I hope you can give me some suggestion.
Definition: Given two bijections $f,g:\mathbb{S}^1\to \mathbb{S}^1$ and $\mathcal{P}$ a partition of $\mathbb{S}^1$ (a partition of $\mathbb{S}^1$ is a finite disjoint collection of nonempty subsets whose union is $\mathbb{S}^1$). We say that $f$ and $g$ are $\mathcal{P}$-close if for every $x\in \mathbb{S}^1$ the set $\{f(x),g(x)\}$ is contained in a element of $\mathcal{P}$.
Let $R:\mathbb{S}^1\to \mathbb{S}^1$ be a rotation such that $R(x)=(x+\frac{1}{\pi}) \mod\ 1$.
I would like to know if $R$ satisfies the following property: Given a partition $\mathcal{P}$, there exists a partition $\mathcal{Q}$ such that if $g:\mathbb{S}^1\to \mathbb{S}^1$ is a bijection $\mathcal{Q}$-close with $R$ then there is a map $h:\mathbb{S}^1\to \mathbb{S}^1$ such that
- $h\circ g=R\circ h$
- $h$ is $\mathcal{P}$-close with the identity map $I$ in $\mathbb{S}^1$.

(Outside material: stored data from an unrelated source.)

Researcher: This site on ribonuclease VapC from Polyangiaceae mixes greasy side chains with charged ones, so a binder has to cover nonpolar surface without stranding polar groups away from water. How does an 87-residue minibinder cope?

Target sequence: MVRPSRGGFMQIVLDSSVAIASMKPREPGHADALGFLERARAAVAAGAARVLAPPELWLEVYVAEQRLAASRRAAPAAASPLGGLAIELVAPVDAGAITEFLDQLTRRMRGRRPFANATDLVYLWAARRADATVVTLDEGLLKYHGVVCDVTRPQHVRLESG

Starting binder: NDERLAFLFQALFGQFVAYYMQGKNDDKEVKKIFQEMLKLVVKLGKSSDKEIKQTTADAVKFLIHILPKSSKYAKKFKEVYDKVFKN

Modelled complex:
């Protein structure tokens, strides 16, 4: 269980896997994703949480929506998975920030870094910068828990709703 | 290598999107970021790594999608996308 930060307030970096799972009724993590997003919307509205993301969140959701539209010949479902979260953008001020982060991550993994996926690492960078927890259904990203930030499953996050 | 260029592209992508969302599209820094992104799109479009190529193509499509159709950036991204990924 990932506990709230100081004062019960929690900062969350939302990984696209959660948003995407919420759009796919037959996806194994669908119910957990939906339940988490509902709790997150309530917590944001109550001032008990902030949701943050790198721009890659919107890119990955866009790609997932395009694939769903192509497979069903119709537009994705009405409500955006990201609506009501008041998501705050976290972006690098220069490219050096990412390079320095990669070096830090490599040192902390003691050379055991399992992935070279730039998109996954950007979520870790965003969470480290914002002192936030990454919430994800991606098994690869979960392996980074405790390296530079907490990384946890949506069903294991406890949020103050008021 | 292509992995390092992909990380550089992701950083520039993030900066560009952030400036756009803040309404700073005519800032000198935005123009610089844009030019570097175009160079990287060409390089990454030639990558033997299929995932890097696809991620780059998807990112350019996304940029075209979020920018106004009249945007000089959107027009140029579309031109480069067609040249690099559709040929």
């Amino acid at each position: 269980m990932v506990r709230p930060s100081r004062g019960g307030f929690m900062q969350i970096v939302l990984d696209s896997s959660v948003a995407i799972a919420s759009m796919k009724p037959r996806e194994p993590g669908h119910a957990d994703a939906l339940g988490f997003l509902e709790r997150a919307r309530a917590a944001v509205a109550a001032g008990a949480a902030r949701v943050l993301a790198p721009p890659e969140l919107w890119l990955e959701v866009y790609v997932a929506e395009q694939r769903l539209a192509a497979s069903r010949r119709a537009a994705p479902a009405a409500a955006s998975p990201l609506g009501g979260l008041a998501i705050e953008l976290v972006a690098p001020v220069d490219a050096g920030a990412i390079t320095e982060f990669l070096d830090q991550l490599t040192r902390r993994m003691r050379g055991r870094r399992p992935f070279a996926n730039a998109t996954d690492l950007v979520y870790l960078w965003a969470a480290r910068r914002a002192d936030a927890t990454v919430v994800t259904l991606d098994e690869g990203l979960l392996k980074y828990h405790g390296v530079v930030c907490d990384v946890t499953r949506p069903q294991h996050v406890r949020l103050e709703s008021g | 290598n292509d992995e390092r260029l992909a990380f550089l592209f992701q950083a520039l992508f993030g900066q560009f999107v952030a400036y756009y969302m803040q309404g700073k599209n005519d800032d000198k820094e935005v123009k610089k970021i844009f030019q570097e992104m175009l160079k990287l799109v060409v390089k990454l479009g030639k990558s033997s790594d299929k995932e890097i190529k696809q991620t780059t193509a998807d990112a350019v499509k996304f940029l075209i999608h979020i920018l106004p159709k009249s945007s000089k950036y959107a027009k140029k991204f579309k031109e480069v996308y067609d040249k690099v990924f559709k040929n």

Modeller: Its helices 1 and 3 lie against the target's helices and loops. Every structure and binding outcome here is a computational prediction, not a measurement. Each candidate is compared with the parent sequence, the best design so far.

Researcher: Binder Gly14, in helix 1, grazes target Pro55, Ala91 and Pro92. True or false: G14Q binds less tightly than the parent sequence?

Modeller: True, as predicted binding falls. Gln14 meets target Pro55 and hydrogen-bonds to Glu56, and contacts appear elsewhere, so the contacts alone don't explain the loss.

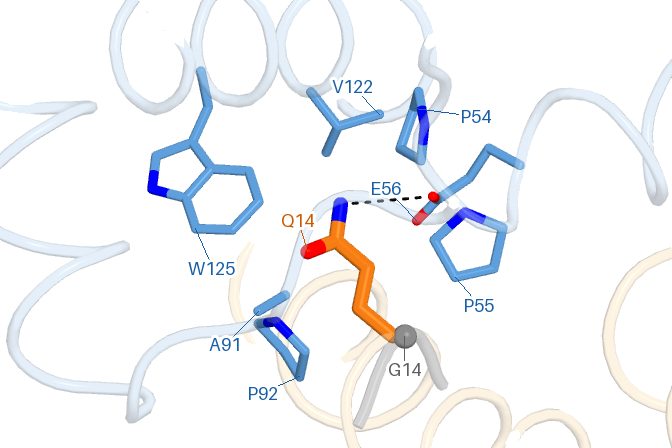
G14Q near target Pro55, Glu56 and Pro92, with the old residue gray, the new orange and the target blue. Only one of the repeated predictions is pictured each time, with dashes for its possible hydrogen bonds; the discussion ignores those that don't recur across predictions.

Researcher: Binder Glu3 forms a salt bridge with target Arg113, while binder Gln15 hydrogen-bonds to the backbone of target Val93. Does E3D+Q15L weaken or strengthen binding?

Note: The identity map $I$ satisfies that property. In fact, given $\mathcal{P}=\{A_1,\cdots,A_k\}$ is suffcient to take $\mathcal{Q}=\mathcal{P}$. Let $g:\mathbb{S}^1\to \mathbb{S}^1$ be a bijection $\mathcal{Q}$-close with $I$. Fix a finite collection $\{a_1,\cdots,a_k\}$ where $a_i\in A_i$. Hence the map $h:\mathbb{S}^1\to \mathbb{S}^1$ such that $h(y)=g(a_i)$ whenever $y\in A_i$ satisfies: $h\circ g=h$ and it is $\mathcal{P}$-close with $I$.